Тamara Koudriavtseva, IMLI
Les liens entre la Russie et l’Allemagne dans le paradigme idéologique, culturel et politique (années 1920-2000)
La communication est consacrée à l’étude de l’influence de l’idéologie sur les interactions littéraires entre la Russie et l’Allemagne dans de perses périodes de leur existence. On distingue une periode des contacts littéraires fructueux dans l’atmosphère de liberté relative, celle de la création littéraire dans l’URSS et la république de Weimar dans les années 1920; la période du dictat idéologique à l’époque de Staline et de Hitler (1933-1945); la période de l’existence des deux littératures sous la censure très rude à l’époque du rideau de fer et la co-existence de deux états allemands (la RDA et la RFA en 1945-1989) ; et enfin, à l’époque du marché littéraire unis et commercialisé de l’Allemagne dans les années 1990-2000.
Irina Lagoutina (HSE)
Les écrivains allemands émigrés à Paris et l’Union des écrivains soviétique dans les années 1930 : le « sous-texte » idéologique de la politique littéraire
L’idée du front anti-fasciste uni («Einheitsfront»), regrouppant les forces de gauche des années 1930 a défini, pour une grande partie, la stratégie de la Société allemande des gens de Lettres (secretaire ‒ Alfred Kantorowicz) et de la Deutsche Freiheitsbibliothek (président ‒ Heinrich Mann, présidents d’honneur ‒ André Gide, Romain Rolland, H.G. Wells, Lion Feuchtwanger), organisées à Paris en 1933 par les écrivains allemands émigrés. La communication est basée sur la correspondance de ces organisations avec la rédaction de la revue «Das Wort» (Moscou, 1936-1939), l’étude de laquelle démontre que leur activité (l’édition de revues et de livres, publication d’articles, les mitings antifascistes, congrès, colloques, rencontres etc.) ont été souvent non seulement financée, mais idéologiquement « corrigée » par Moscou.

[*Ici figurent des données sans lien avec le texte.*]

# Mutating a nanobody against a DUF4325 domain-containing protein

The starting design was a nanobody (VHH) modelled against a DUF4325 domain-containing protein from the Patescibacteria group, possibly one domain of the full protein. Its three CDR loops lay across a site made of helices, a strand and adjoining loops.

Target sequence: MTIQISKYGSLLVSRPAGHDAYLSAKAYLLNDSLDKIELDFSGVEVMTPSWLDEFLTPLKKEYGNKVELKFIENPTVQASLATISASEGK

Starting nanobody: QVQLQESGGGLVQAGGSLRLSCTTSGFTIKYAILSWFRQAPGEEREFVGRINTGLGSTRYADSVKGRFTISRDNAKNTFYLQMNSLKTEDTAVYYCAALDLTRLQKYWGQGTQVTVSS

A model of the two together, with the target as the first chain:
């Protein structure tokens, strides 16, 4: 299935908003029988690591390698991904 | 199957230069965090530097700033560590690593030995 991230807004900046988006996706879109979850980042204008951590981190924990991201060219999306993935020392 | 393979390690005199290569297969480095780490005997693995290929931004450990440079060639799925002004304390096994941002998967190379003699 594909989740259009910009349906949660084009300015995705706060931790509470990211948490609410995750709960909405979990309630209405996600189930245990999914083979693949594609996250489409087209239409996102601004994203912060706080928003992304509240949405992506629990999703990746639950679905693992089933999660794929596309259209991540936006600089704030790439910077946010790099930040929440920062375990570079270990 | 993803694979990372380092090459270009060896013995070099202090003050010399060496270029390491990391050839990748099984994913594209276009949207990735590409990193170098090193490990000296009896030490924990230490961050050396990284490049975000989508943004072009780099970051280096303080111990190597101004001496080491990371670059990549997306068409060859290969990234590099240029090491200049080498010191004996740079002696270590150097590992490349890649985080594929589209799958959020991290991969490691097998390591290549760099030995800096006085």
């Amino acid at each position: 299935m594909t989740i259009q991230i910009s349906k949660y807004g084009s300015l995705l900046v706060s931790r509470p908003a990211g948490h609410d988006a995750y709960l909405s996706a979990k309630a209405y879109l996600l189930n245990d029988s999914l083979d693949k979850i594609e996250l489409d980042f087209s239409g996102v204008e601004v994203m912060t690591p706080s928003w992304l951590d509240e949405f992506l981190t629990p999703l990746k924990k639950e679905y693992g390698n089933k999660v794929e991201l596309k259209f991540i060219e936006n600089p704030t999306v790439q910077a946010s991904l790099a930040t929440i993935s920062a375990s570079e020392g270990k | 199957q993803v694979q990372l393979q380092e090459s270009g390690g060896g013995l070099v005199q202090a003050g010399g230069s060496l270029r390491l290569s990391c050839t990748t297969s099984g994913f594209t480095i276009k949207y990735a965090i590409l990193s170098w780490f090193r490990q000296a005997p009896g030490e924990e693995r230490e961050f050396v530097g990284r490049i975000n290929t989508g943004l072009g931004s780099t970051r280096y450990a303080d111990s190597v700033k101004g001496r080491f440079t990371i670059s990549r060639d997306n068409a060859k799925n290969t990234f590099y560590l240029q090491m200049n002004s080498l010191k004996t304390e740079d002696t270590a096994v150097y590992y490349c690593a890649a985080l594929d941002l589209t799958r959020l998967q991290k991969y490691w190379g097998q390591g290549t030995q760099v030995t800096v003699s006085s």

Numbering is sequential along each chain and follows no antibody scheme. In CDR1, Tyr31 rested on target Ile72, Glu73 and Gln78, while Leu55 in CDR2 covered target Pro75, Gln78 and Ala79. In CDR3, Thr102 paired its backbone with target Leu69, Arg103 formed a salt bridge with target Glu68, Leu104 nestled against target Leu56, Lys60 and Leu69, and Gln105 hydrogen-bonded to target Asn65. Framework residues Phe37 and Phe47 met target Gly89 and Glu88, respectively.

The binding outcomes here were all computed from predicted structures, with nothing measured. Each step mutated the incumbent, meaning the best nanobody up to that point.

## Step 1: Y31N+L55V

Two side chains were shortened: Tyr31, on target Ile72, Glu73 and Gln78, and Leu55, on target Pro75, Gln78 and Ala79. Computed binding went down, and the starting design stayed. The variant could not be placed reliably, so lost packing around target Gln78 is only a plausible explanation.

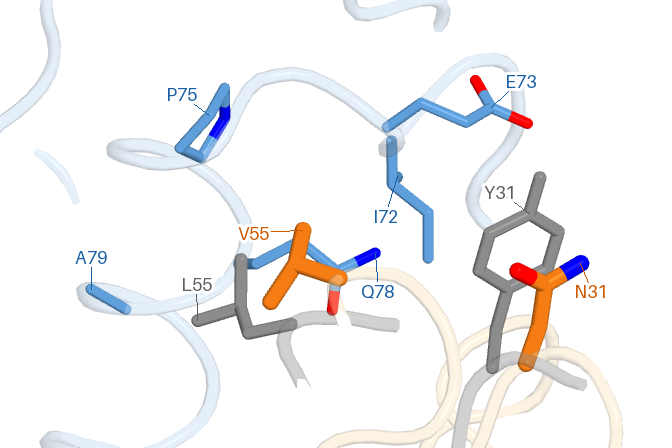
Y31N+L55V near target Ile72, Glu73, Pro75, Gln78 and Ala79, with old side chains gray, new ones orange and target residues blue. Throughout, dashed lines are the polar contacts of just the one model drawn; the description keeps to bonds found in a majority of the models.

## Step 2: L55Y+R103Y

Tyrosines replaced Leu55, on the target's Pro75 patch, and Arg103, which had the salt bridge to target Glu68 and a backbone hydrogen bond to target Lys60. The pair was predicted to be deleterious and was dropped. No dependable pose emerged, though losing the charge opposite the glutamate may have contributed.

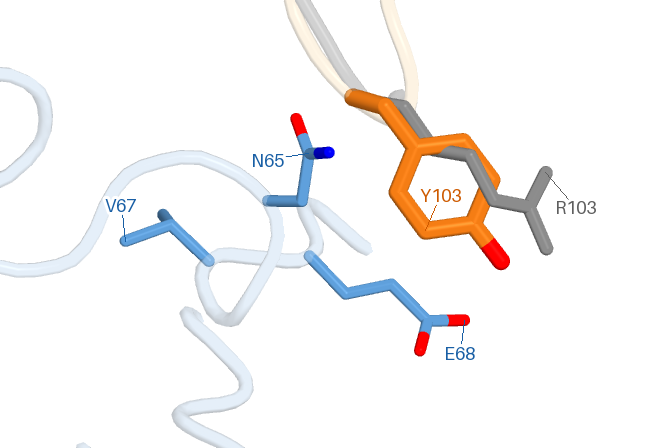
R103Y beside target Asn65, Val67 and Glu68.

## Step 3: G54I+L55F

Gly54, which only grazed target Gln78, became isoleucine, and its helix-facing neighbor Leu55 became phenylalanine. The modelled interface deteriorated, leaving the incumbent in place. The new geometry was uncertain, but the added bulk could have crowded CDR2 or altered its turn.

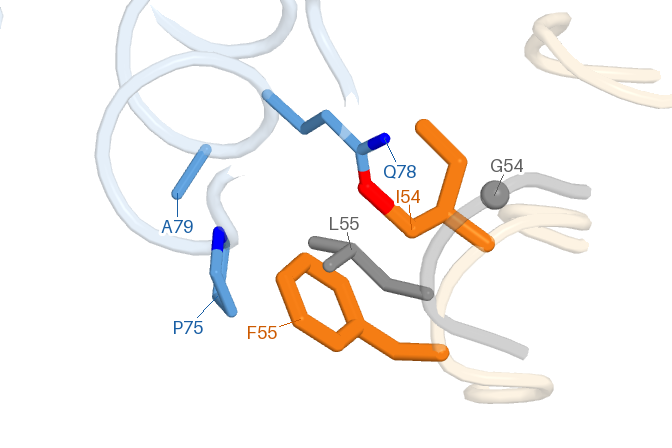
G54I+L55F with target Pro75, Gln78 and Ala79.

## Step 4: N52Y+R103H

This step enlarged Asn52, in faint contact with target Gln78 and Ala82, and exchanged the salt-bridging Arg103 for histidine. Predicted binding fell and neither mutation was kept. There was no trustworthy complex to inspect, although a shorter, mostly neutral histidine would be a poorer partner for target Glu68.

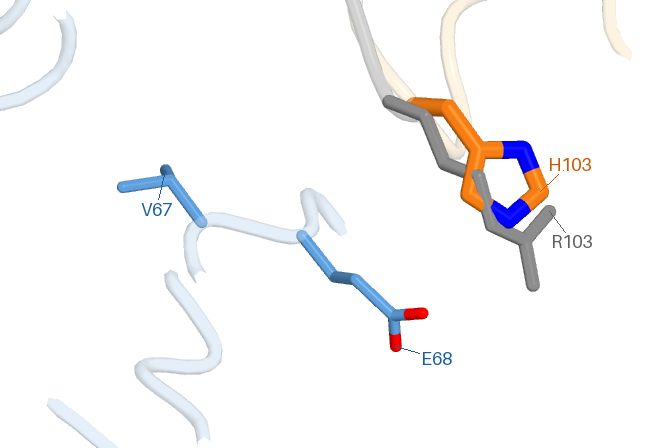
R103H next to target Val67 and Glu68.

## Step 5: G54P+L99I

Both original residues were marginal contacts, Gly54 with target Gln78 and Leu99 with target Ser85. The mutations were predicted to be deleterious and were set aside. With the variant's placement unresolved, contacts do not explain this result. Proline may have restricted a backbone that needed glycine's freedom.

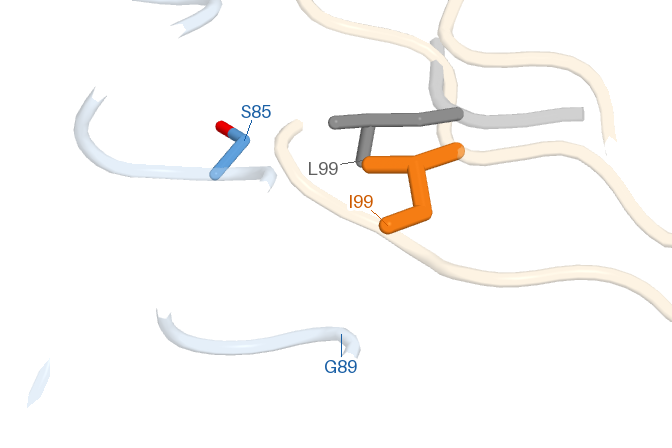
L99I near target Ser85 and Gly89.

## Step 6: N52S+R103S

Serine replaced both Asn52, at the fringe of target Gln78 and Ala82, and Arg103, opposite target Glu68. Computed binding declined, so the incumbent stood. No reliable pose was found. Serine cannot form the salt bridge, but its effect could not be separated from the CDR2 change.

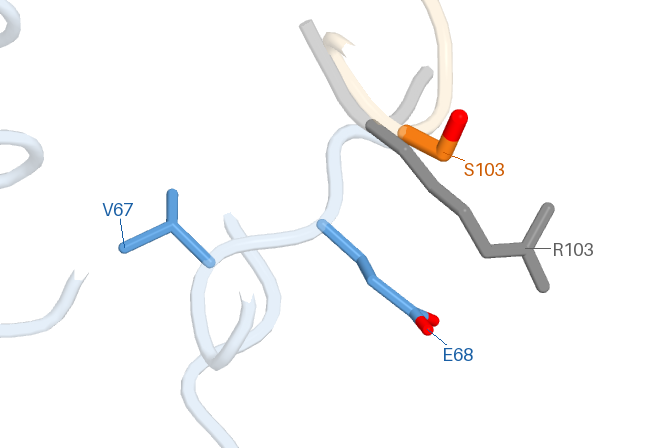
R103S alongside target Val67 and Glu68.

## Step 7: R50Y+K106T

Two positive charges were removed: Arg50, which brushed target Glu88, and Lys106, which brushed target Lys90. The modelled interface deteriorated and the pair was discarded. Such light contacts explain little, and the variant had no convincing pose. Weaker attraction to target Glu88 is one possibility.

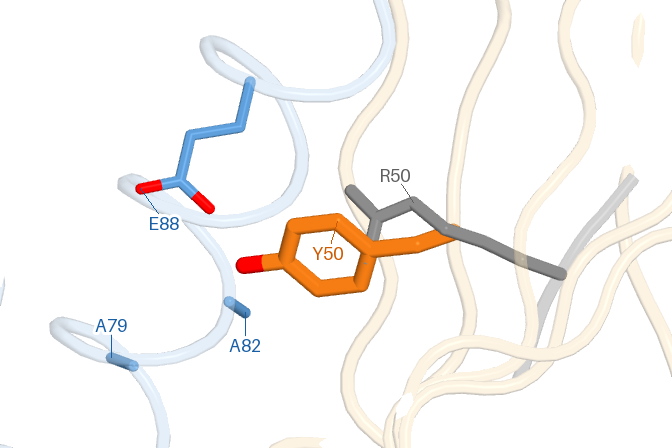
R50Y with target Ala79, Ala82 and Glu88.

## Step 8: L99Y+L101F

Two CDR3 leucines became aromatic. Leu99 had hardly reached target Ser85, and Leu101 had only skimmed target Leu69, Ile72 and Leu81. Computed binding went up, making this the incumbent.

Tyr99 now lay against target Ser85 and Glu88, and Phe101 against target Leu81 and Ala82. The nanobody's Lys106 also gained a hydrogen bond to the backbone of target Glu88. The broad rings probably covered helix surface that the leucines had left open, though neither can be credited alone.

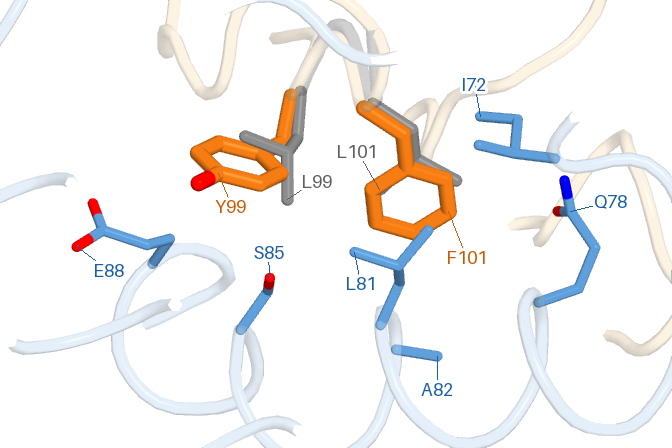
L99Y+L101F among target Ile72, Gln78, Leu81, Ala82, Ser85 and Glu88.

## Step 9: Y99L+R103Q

Elizaveta Legenkova. Université des sciences humaines et sociales de Saint-Pétersbourg, РГНФ15-24-08001 ам
Une lettre moscovite de Pierre Pascal à Jean Guéhenno
Attirés par les idéaux de la révolution russe certains intellectuels français dont Boris Souvarine, Victor Serge et Pierre Pascal se sont mis au service du pouvoir soviétique. Pendant une courte période ils étaient employés comme propagandistes, traducteurs et interprètes, agents du Komintern Au début c’est avec enthousiasme qu’ils jouent le rôle de propagandistes de la révolution russe, du régime socialiste et de la culture soviétique devant le prolétariat international et les intellectuels de gauche. Leurs écrits publiés par Komintern et la presse française de gauche en témoignent. Vers le milieu des années 1920, chacun à sa manière et à son temps, ils réalisent que la réalité du régime soviétique contredit à l' image idéale de la révolution. A partir de ce moment ils deviennent dissidents et s’emploient à raconter au camarades français la vérité sur URSS. Autrefois unis de façon formelle par le travail à l’International, maintenant ils forment un réseau informel qui engage les intellectuels vivant aussi bien en Russie qu’en France. Ayant commencé leur activité au sein de la propagande soviétique ils se mettent sur la voie de la contre-propagande et emploient leurs connaissances et talents à découronner les mythes soviétiques.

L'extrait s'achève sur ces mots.